Итак, все попытки примириться с Помпеем (в который уже раз!) провалились. Плутарх очень красочно и подробно описывает, как Цезарь ночью, в одежде раба пытался на маленьком суденышке доплыть до Брундисия, чтобы самому ускорить переправу войск, как волны и сильный встречный ветер мешали лодке выйти из реки в море, как Цезарь открыл кормчему свое «инкогнито»... Но гребцам не удалось справиться с приливом — и он вынужден был вернуться. Описание, пожалуй, слишком красочное и подробное, чтобы доверять ему.
Чем же занят был Цезарь в эти долгие и холодные зимние месяцы? По-видимому, главным образом заботами о прокорме и обогреве своих солдат, приплывших на этот дикий и пустынный берег без всяких припасов. Оставим же его на время за этим нелегким делом и посмотрим, что происходит в лагере Помпея и как там себя чувствует Цицерон.

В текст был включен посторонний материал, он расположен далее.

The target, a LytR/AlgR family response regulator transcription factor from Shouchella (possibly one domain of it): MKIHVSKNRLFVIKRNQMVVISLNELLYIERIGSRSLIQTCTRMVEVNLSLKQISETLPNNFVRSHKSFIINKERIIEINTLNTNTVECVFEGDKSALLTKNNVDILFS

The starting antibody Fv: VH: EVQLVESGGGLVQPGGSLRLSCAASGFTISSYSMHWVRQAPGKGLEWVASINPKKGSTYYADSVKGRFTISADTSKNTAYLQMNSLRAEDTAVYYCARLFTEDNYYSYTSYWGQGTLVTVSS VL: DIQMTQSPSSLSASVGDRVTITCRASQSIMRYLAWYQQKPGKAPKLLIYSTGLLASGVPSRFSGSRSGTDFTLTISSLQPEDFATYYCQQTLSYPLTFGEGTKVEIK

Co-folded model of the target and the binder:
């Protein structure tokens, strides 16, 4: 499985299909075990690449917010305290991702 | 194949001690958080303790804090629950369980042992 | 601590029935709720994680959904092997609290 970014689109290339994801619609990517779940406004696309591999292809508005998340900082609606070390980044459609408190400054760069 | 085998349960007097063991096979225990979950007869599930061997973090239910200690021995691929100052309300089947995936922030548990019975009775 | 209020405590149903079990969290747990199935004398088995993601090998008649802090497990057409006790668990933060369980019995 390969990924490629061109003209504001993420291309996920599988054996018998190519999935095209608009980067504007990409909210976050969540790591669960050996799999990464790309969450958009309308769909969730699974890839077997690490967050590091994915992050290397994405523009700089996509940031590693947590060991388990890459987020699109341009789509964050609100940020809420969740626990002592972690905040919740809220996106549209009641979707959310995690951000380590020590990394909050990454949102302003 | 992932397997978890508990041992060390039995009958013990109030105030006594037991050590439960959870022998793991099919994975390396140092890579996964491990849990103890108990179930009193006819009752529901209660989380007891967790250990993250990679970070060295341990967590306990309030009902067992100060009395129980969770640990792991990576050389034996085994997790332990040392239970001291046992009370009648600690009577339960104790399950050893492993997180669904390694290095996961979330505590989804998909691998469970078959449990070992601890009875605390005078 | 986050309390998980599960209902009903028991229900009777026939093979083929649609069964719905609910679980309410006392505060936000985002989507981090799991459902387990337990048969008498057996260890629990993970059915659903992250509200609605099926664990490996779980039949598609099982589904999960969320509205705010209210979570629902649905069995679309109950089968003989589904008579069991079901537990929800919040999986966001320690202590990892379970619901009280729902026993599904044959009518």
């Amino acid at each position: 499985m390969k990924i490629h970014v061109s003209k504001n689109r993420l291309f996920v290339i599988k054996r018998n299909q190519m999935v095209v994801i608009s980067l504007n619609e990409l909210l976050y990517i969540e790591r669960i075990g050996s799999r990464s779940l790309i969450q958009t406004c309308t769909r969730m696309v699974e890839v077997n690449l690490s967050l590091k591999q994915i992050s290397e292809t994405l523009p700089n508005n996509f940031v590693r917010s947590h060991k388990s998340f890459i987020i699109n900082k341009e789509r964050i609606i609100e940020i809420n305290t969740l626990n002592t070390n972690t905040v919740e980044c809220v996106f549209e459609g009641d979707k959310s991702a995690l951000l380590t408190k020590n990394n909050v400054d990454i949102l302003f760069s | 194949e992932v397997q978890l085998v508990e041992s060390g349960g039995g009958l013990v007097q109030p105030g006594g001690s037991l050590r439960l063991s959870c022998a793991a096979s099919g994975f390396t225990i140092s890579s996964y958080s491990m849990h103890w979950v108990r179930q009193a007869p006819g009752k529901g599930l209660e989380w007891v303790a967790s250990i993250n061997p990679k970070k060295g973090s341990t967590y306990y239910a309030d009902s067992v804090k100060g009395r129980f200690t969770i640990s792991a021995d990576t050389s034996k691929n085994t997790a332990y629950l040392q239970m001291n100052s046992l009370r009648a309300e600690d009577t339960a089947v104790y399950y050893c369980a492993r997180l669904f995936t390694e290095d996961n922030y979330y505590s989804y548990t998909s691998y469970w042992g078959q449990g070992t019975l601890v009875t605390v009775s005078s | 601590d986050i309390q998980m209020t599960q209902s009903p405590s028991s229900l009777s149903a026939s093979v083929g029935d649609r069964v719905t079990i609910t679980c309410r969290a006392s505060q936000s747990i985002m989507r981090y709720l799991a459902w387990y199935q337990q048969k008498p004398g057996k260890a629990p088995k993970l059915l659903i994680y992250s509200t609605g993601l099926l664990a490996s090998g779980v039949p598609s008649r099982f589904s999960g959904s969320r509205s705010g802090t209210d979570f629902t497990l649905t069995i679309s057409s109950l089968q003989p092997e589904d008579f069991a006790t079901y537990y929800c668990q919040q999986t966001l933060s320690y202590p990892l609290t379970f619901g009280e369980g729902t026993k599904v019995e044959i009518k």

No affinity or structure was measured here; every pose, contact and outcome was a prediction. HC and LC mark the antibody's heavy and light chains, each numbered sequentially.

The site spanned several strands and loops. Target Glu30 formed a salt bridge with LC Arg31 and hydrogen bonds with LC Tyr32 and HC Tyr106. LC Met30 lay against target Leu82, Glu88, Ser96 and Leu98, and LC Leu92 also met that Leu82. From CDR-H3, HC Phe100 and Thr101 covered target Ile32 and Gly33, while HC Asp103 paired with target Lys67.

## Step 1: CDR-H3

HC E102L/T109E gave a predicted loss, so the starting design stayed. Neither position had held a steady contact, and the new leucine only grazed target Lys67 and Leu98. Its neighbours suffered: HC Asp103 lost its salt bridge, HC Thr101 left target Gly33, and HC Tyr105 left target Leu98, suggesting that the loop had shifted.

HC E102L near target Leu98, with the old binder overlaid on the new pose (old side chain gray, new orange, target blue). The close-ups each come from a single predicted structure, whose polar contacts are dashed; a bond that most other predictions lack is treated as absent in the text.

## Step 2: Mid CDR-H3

Вслед за войском с восточного побережья в Диррахий перекочевала и вся римская знать, покинувшая Италию вместе с Помпеем. В его окружении было не меньше сенаторов, чем Цезарь мог собрать в Риме. Здесь находились и Лабиен, и все полководцы Помпея (отпущенные Цезарем), и его взрослый сын, Катон, молодые, но уже влиятельные сенаторы Брут и Кассий, наконец, Цицерон. Проблем с продовольствием и обеспечением как этой пышной свиты, так и самого войска у Помпея не было. Помимо запасов, хранившихся в Диррахии, все необходимое он получал от дружественных ему восточных владык и городов по морю. Состояние духа в его лагере было лихорадочное. Все уверяли друг друга в близкой победе. Многие утверждали, что сложившаяся ситуация очень выгодна, поскольку Цезарь разбил свое войско на две части и их можно будет разгромить поочередно — сначала здесь, потом в Италии. Ведь Бибул теперь уж ни за что не позволит Антонию пересечь море. Тем не менее, настроение было тревожное. Войско Цезаря до сих пор было почти легендой. Большую часть своих солдат он набрал в Галлии. Свирепые варвары были обучены и организованы по римскому образцу и прошли боевую закалку в непрерывных сражениях многолетней войны. Теперь их легионы стояли рядом, за рекой. Из Записок о Галльской войне, опубликованных Цезарем три года назад, римляне знали, что каждый его солдат готов сражаться с десятком врагов. Сумеет ли войско Помпея, пусть большое и хорошо обученное, но никогда (кроме двух легионов) не бывавшее в бою, противостоять натиску ветеранов Цезаря?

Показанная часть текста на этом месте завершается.